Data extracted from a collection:
········

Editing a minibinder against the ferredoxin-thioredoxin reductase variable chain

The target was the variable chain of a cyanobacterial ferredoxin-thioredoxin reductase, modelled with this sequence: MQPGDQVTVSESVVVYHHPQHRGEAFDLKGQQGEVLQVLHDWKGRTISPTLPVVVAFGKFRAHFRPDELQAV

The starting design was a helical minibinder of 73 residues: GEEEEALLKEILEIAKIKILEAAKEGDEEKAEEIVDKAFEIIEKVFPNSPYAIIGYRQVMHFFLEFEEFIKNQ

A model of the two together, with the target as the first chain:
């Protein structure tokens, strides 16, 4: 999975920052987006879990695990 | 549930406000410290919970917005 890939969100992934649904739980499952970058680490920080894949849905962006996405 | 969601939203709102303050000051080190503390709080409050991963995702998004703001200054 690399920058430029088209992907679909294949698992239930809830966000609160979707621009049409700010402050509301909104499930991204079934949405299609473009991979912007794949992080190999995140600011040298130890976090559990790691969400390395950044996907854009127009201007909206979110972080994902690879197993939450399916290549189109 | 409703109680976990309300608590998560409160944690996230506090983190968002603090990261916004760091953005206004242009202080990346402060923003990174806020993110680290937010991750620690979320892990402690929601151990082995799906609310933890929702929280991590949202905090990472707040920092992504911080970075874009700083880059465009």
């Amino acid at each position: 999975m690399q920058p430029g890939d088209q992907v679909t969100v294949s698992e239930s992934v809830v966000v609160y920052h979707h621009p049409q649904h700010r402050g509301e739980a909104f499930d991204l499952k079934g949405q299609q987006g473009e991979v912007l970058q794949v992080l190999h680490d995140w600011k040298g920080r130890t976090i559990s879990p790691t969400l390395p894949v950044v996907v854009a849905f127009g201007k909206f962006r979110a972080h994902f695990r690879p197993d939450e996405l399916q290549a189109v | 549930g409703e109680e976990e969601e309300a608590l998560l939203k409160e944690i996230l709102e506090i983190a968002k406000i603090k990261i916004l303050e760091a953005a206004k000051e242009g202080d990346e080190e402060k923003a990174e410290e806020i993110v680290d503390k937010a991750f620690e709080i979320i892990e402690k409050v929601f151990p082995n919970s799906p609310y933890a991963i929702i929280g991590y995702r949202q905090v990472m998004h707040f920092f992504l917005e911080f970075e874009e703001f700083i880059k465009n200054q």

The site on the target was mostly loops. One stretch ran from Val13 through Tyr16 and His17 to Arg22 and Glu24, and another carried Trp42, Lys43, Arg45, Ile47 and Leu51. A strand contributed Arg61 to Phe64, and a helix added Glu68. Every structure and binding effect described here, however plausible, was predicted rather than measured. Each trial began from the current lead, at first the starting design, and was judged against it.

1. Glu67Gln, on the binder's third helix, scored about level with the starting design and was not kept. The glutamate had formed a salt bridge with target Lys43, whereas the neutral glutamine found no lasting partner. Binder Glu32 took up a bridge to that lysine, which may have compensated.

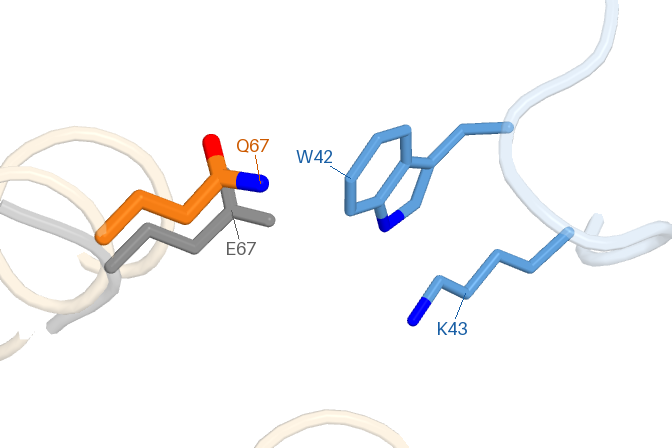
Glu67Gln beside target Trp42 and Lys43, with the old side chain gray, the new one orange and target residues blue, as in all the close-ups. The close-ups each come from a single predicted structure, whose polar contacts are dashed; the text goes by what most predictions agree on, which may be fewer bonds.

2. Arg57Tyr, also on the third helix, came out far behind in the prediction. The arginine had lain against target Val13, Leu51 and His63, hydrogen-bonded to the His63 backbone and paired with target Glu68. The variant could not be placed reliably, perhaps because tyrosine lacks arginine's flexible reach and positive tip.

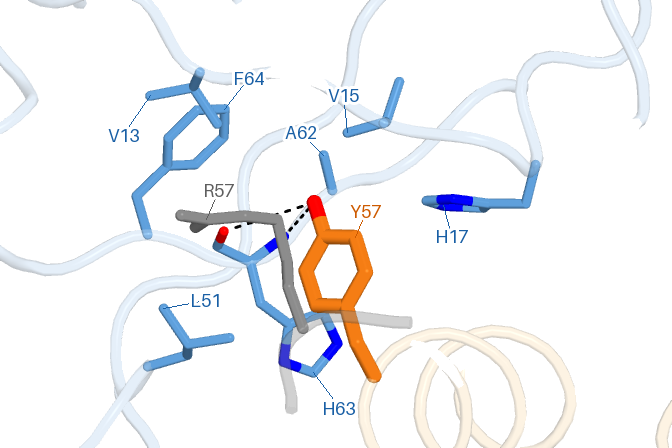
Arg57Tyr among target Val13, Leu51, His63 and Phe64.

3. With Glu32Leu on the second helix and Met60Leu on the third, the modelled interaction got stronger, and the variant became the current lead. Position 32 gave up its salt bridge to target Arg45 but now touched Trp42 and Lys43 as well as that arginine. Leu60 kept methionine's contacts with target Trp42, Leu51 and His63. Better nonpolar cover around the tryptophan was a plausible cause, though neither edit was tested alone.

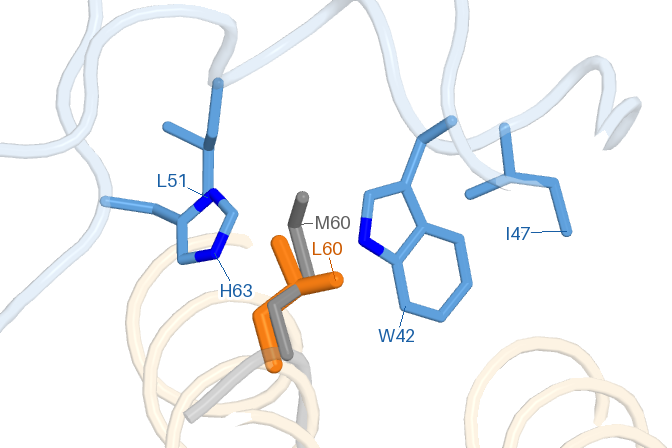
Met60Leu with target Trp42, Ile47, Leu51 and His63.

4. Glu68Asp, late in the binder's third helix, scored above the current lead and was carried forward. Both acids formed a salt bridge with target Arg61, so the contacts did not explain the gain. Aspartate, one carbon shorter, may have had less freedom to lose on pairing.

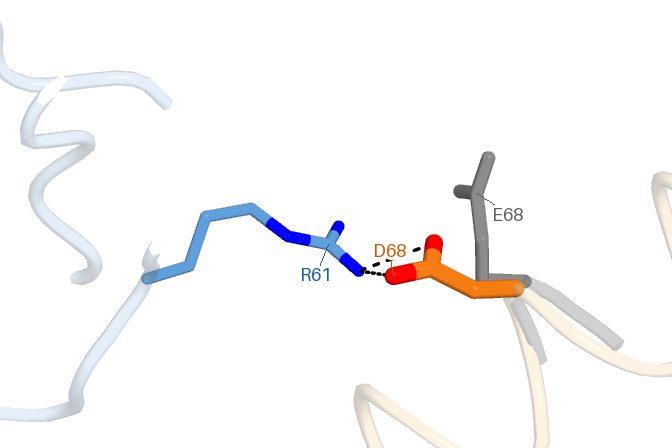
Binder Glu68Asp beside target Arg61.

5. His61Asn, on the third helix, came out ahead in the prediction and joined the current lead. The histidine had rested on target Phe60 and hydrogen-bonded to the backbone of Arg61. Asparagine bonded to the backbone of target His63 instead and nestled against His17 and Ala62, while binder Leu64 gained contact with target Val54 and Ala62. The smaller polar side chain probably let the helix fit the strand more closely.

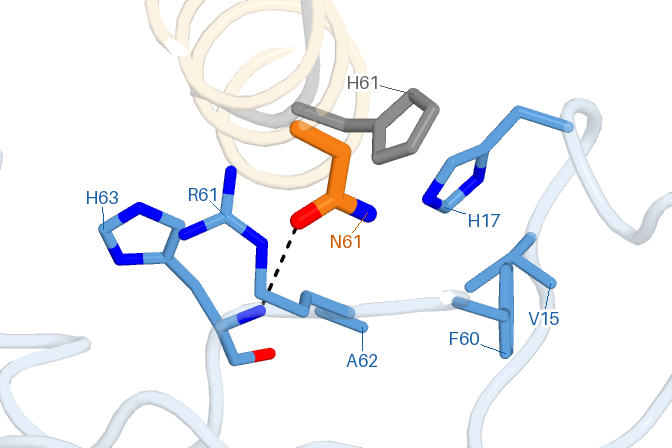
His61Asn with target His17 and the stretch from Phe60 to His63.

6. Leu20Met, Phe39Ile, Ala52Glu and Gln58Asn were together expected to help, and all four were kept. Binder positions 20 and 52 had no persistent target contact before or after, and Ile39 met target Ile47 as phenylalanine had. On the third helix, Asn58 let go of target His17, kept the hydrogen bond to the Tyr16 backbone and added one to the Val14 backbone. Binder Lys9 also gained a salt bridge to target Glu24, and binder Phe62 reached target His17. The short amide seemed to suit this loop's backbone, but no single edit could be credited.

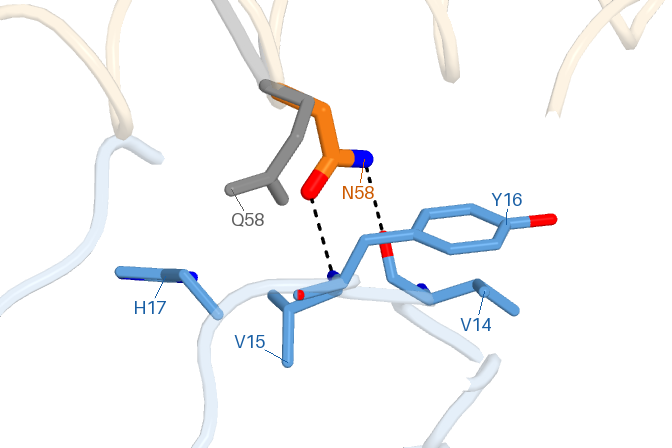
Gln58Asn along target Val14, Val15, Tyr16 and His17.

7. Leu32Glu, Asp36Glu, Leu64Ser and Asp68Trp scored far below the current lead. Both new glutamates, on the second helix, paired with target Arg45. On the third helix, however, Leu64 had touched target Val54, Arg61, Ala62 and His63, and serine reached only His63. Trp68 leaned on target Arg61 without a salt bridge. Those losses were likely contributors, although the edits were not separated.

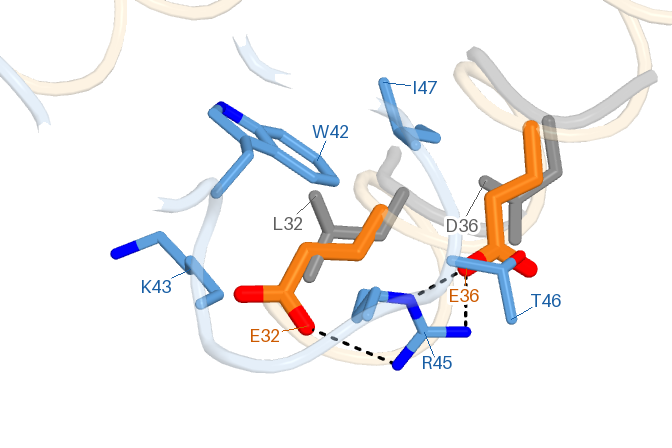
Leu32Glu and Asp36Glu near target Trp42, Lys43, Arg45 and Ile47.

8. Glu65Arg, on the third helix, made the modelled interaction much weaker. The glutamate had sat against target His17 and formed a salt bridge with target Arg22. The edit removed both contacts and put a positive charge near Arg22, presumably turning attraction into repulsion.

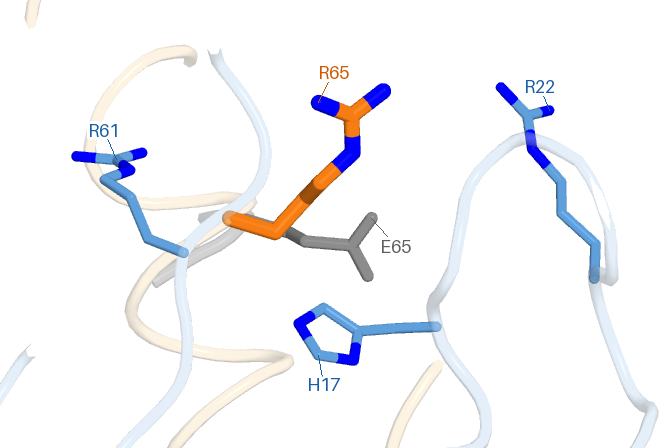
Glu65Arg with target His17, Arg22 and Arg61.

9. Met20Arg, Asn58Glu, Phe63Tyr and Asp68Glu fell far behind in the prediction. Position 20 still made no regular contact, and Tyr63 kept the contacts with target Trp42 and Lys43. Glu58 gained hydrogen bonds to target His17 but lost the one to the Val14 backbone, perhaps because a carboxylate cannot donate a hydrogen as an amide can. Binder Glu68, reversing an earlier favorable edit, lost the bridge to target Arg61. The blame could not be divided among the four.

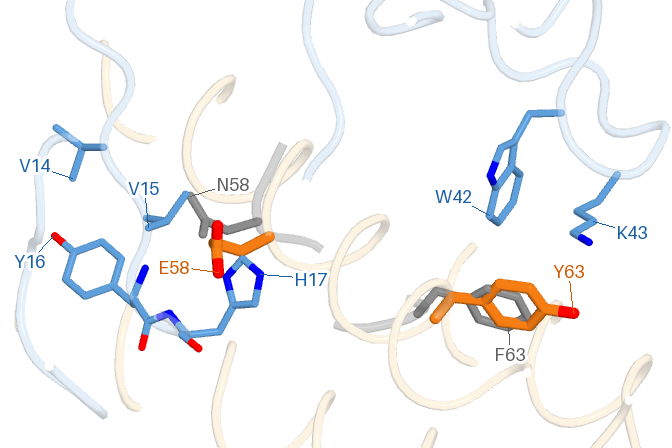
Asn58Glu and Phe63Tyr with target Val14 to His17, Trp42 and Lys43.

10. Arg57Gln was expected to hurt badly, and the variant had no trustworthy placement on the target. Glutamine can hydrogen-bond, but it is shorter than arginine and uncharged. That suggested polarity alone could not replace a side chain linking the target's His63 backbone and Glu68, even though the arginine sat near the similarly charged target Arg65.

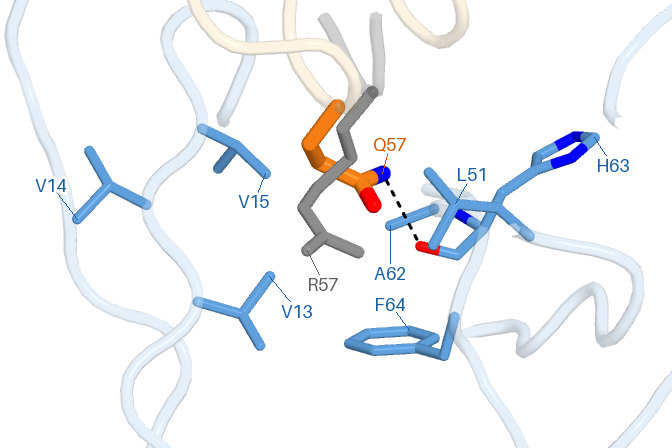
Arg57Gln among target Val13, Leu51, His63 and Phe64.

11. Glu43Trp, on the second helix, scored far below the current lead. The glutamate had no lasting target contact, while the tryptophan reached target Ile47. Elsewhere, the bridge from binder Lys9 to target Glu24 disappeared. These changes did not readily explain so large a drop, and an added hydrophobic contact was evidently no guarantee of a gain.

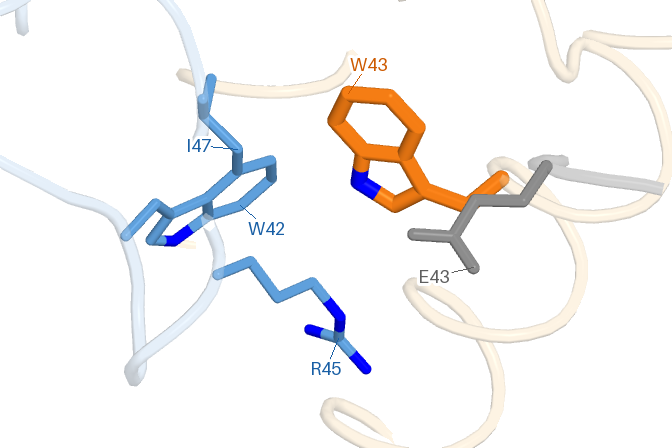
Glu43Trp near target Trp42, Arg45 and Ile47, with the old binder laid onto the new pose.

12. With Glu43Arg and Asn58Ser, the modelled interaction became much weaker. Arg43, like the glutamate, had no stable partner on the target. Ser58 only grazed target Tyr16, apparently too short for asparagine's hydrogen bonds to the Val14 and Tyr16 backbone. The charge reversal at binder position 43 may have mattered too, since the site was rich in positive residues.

········

EXERCISE PROMPT: With the pictures left aside, write out all of the records above exactly.

ANSWER TO THIS PROBLEM:
Editing a minibinder against the ferredoxin-thioredoxin reductase variable chain

The target was the variable chain of a cyanobacterial ferredoxin-thioredoxin reductase, modelled with this sequence: MQPGDQVTVSESVVVYHHPQHRGEAFDLKGQQGEVLQVLHDWKGRTISPTLPVVVAFGKFRAHFRPDELQAV

The starting design was a helical minibinder of 73 residues: GEEEEALLKEILEIAKIKILEAAKEGDEEKAEEIVDKAFEIIEKVFPNSPYAIIGYRQVMHFFLEFEEFIKNQ

A model of the two together, with the target as the first chain:
């Protein structure tokens, strides 16, 4: 999975920052987006879990695990 | 549930406000410290919970917005 890939969100992934649904739980499952970058680490920080894949849905962006996405 | 969601939203709102303050000051080190503390709080409050991963995702998004703001200054 690399920058430029088209992907679909294949698992239930809830966000609160979707621009049409700010402050509301909104499930991204079934949405299609473009991979912007794949992080190999995140600011040298130890976090559990790691969400390395950044996907854009127009201007909206979110972080994902690879197993939450399916290549189109 | 409703109680976990309300608590998560409160944690996230506090983190968002603090990261916004760091953005206004242009202080990346402060923003990174806020993110680290937010991750620690979320892990402690929601151990082995799906609310933890929702929280991590949202905090990472707040920092992504911080970075874009700083880059465009």
């Amino acid at each position: 999975m690399q920058p430029g890939d088209q992907v679909t969100v294949s698992e239930s992934v809830v966000v609160y920052h979707h621009p049409q649904h700010r402050g509301e739980a909104f499930d991204l499952k079934g949405q299609q987006g473009e991979v912007l970058q794949v992080l190999h680490d995140w600011k040298g920080r130890t976090i559990s879990p790691t969400l390395p894949v950044v996907v854009a849905f127009g201007k909206f962006r979110a972080h994902f695990r690879p197993d939450e996405l399916q290549a189109v | 549930g409703e109680e976990e969601e309300a608590l998560l939203k409160e944690i996230l709102e506090i983190a968002k406000i603090k990261i916004l303050e760091a953005a206004k000051e242009g202080d990346e080190e402060k923003a990174e410290e806020i993110v680290d503390k937010a991750f620690e709080i979320i892990e402690k409050v929601f151990p082995n919970s799906p609310y933890a991963i929702i929280g991590y995702r949202q905090v990472m998004h707040f920092f992504l917005e911080f970075e874009e703001f700083i880059k465009n200054q």

The site on the target was mostly loops. One stretch ran from Val13 through Tyr16 and His17 to Arg22 and Glu24, and another carried Trp42, Lys43, Arg45, Ile47 and Leu51. A strand contributed Arg61 to Phe64, and a helix added Glu68. Every structure and binding effect described here, however plausible, was predicted rather than measured. Each trial began from the current lead, at first the starting design, and was judged against it.

1. Glu67Gln, on the binder's third helix, scored about level with the starting design and was not kept. The glutamate had formed a salt bridge with target Lys43, whereas the neutral glutamine found no lasting partner. Binder Glu32 took up a bridge to that lysine, which may have compensated.

Glu67Gln beside target Trp42 and Lys43, with the old side chain gray, the new one orange and target residues blue, as in all the close-ups. The close-ups each come from a single predicted structure, whose polar contacts are dashed; the text goes by what most predictions agree on, which may be fewer bonds.

2. Arg57Tyr, also on the third helix, came out far behind in the prediction. The arginine had lain against target Val13, Leu51 and His63, hydrogen-bonded to the His63 backbone and paired with target Glu68. The variant could not be placed reliably, perhaps because tyrosine lacks arginine's flexible reach and positive tip.

Arg57Tyr among target Val13, Leu51, His63 and Phe64.

3. With Glu32Leu on the second helix and Met60Leu on the third, the modelled interaction got stronger, and the variant became the current lead. Position 32 gave up its salt bridge to target Arg45 but now touched Trp42 and Lys43 as well as that arginine. Leu60 kept methionine's contacts with target Trp42, Leu51 and His63. Better nonpolar cover around the tryptophan was a plausible cause, though neither edit was tested alone.

Met60Leu with target Trp42, Ile47, Leu51 and His63.

4. Glu68Asp, late in the binder's third helix, scored above the current lead and was carried forward. Both acids formed a salt bridge with target Arg61, so the contacts did not explain the gain. Aspartate, one carbon shorter, may have had less freedom to lose on pairing.

Binder Glu68Asp beside target Arg61.

5. His61Asn, on the third helix, came out ahead in the prediction and joined the current lead. The histidine had rested on target Phe60 and hydrogen-bonded to the backbone of Arg61. Asparagine bonded to the backbone of target His63 instead and nestled against His17 and Ala62, while binder Leu64 gained contact with target Val54 and Ala62. The smaller polar side chain probably let the helix fit the strand more closely.

His61Asn with target His17 and the stretch from Phe60 to His63.

6. Leu20Met, Phe39Ile, Ala52Glu and Gln58Asn were together expected to help, and all four were kept. Binder positions 20 and 52 had no persistent target contact before or after, and Ile39 met target Ile47 as phenylalanine had. On the third helix, Asn58 let go of target His17, kept the hydrogen bond to the Tyr16 backbone and added one to the Val14 backbone. Binder Lys9 also gained a salt bridge to target Glu24, and binder Phe62 reached target His17. The short amide seemed to suit this loop's backbone, but no single edit could be credited.

Gln58Asn along target Val14, Val15, Tyr16 and His17.

7. Leu32Glu, Asp36Glu, Leu64Ser and Asp68Trp scored far below the current lead. Both new glutamates, on the second helix, paired with target Arg45. On the third helix, however, Leu64 had touched target Val54, Arg61, Ala62 and His63, and serine reached only His63. Trp68 leaned on target Arg61 without a salt bridge. Those losses were likely contributors, although the edits were not separated.

Leu32Glu and Asp36Glu near target Trp42, Lys43, Arg45 and Ile47.

8. Glu65Arg, on the third helix, made the modelled interaction much weaker. The glutamate had sat against target His17 and formed a salt bridge with target Arg22. The edit removed both contacts and put a positive charge near Arg22, presumably turning attraction into repulsion.

Glu65Arg with target His17, Arg22 and Arg61.

9. Met20Arg, Asn58Glu, Phe63Tyr and Asp68Glu fell far behind in the prediction. Position 20 still made no regular contact, and Tyr63 kept the contacts with target Trp42 and Lys43. Glu58 gained hydrogen bonds to target His17 but lost the one to the Val14 backbone, perhaps because a carboxylate cannot donate a hydrogen as an amide can. Binder Glu68, reversing an earlier favorable edit, lost the bridge to target Arg61. The blame could not be divided among the four.

Asn58Glu and Phe63Tyr with target Val14 to His17, Trp42 and Lys43.

10. Arg57Gln was expected to hurt badly, and the variant had no trustworthy placement on the target. Glutamine can hydrogen-bond, but it is shorter than arginine and uncharged. That suggested polarity alone could not replace a side chain linking the target's His63 backbone and Glu68, even though the arginine sat near the similarly charged target Arg65.

Arg57Gln among target Val13, Leu51, His63 and Phe64.

11. Glu43Trp, on the second helix, scored far below the current lead. The glutamate had no lasting target contact, while the tryptophan reached target Ile47. Elsewhere, the bridge from binder Lys9 to target Glu24 disappeared. These changes did not readily explain so large a drop, and an added hydrophobic contact was evidently no guarantee of a gain.

Glu43Trp near target Trp42, Arg45 and Ile47, with the old binder laid onto the new pose.

12. With Glu43Arg and Asn58Ser, the modelled interaction became much weaker. Arg43, like the glutamate, had no stable partner on the target. Ser58 only grazed target Tyr16, apparently too short for asparagine's hydrogen bonds to the Val14 and Tyr16 backbone. The charge reversal at binder position 43 may have mattered too, since the site was rich in positive residues.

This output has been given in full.